Commonly used adjunct medications include:
• Tramadol • Gabapentin • Amatodine • Codiene
Disease modifying agents and corticosteroids
Details on these conventional medications are readily available in veterinary literature. Adequan® Canine is polysulfated glycosaminoglycan (PSGAG) prepared by extracting glycsaminoglycans (GAGs) from bovine trachale cartilage. It has been shown to inhibit certain catabolic enzymes that degrade collagen, proteoglycans and hyaluronic acid in inflamed joints. In addition, Adequan stimulates the synthesis of protein, collagen, proteoglycans and hyaluronic acid.
Hyaluronic Acid (HA) is a form of viscosupplementation, which has been shown to slow the progression of osteoarthritis and decrease inflammation within the joint. Specifically, it increases joint fluid viscosity, increases cartilage (GAG) formation, and decreases degradative enzymes and cytokines.

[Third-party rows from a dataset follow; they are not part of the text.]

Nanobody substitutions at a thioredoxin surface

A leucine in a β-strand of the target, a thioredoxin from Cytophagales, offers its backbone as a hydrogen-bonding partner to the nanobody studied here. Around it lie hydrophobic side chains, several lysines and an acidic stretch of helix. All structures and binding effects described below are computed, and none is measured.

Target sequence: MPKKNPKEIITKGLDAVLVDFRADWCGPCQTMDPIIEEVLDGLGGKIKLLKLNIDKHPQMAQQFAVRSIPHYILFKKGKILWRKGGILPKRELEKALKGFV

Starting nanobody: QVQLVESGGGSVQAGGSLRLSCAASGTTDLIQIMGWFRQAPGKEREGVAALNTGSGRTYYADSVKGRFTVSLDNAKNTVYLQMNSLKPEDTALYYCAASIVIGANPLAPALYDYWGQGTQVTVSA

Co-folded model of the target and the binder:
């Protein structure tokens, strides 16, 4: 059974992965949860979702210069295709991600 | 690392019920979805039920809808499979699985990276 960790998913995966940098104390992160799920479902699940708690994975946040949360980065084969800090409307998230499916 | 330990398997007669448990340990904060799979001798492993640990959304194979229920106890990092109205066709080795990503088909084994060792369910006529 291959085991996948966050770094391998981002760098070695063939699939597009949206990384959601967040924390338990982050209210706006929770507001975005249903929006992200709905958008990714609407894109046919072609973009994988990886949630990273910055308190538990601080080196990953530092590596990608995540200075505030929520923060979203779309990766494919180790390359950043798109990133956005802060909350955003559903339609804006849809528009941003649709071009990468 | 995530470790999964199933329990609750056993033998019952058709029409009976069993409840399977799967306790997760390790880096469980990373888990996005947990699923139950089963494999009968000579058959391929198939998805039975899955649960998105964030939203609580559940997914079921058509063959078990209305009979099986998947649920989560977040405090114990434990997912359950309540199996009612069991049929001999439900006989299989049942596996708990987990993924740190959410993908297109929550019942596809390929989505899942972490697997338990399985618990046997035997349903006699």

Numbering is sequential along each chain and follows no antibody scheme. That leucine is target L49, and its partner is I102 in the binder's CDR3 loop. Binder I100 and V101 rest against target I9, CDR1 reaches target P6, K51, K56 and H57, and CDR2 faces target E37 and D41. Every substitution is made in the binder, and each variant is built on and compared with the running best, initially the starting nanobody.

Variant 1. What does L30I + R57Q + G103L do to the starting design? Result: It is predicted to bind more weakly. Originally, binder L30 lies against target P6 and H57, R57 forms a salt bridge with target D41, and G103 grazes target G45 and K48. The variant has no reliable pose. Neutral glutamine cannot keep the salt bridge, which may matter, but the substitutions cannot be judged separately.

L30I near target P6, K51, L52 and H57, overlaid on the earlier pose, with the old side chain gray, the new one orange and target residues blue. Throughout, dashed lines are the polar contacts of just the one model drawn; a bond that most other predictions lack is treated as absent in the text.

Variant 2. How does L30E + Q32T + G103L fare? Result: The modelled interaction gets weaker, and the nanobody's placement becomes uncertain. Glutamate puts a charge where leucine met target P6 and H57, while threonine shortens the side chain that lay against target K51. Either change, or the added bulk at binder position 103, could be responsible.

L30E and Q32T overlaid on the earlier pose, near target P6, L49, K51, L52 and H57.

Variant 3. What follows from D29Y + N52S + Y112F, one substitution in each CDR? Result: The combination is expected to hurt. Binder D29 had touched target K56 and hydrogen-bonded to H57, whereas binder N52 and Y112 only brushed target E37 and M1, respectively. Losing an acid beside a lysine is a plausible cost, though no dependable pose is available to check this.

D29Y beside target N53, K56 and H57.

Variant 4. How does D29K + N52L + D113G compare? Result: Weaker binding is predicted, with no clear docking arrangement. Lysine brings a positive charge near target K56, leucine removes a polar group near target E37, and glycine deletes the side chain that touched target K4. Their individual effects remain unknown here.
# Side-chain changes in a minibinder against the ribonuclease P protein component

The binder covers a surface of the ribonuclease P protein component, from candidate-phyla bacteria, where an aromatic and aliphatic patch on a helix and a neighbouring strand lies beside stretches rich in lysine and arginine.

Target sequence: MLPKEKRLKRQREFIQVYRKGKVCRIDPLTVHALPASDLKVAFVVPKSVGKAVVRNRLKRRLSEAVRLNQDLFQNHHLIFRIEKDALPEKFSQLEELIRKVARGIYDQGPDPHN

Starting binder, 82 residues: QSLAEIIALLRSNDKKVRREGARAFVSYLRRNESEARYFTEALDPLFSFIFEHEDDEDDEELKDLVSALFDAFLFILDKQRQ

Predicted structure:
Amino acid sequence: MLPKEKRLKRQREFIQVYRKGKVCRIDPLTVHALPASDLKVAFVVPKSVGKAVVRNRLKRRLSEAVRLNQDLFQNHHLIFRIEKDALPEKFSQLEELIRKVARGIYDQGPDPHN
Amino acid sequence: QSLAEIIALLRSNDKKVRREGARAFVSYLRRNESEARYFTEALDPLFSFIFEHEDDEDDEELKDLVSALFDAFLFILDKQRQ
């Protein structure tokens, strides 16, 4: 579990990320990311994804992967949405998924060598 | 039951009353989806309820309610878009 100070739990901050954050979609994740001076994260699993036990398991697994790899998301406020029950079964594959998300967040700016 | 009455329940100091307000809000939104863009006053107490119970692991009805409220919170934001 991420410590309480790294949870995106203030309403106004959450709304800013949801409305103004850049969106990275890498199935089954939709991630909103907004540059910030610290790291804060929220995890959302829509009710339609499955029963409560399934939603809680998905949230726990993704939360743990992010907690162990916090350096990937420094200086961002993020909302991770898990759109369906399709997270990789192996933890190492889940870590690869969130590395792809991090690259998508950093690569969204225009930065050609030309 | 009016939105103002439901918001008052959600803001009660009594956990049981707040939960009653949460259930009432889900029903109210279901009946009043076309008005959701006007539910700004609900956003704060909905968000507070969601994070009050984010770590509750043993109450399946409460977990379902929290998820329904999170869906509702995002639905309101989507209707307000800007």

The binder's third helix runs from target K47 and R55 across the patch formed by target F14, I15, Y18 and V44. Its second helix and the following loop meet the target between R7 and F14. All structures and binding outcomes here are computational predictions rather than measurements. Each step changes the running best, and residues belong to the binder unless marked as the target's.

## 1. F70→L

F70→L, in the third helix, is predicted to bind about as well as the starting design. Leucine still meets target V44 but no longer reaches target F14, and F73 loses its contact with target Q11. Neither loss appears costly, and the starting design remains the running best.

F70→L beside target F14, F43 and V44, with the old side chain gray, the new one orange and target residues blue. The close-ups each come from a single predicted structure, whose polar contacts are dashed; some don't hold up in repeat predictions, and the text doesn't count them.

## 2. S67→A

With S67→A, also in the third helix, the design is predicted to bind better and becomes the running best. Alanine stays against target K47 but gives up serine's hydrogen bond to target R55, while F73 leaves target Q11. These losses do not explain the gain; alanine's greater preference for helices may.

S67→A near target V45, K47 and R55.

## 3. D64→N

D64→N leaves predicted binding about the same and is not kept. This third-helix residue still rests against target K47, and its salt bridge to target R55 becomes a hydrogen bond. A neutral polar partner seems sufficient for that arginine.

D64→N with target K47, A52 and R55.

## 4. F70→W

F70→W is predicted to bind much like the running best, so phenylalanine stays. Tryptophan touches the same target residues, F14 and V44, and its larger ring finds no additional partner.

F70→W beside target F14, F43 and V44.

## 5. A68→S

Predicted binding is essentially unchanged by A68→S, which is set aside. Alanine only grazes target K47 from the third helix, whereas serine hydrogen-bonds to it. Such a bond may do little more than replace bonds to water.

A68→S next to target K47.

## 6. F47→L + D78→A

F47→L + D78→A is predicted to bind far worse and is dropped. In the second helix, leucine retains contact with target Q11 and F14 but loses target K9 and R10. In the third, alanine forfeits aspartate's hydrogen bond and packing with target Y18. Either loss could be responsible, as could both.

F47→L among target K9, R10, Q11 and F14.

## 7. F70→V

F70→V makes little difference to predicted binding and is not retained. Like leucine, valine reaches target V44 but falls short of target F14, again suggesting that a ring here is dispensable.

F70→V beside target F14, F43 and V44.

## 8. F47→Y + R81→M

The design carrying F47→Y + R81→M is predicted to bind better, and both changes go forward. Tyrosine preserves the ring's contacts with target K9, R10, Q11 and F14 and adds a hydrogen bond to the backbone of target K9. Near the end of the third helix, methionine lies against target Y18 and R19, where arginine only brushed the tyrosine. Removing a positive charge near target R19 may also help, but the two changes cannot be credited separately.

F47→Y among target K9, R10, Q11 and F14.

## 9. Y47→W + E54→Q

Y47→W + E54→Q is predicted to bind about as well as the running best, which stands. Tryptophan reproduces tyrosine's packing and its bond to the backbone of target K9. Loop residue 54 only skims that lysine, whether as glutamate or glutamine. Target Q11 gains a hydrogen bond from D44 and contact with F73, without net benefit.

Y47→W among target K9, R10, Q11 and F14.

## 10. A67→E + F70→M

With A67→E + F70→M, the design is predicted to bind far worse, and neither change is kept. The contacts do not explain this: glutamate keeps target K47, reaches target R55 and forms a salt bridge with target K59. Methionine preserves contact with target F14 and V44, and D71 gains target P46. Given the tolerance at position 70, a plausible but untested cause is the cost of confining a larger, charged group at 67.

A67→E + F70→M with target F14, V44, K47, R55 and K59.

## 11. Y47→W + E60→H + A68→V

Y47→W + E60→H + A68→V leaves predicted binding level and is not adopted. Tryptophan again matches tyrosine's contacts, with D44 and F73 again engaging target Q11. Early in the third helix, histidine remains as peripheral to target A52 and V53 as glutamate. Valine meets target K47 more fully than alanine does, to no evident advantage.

The injections must be given under sterile conditions with the dog under sedation or general anesthesia. Reportably, over 70% of dogs respond well to HA and improvement can be noted for over six months following administration. The author’s clinical impression is that HA used alone is useful for synovitis and mild to moderate OA, but in the treatment of severe OA, an intra-articular corticosteroid is recommended.
When dogs have not responded to other treatments, intraarticular injections of corticosteroids can provide pain relief for dogs with end-stage osteoarthritis. Arthroscopic debridement of the arthritic joint may offer improved comfort and mobility. Salvage surgeries such as joint replacement and arthrodesis may also be considered.
Canine osteoarthritis is an incurable condition, but with early intervention, when possible, and a multimodal approach, we can extend longevity and quality of life for our canine patients.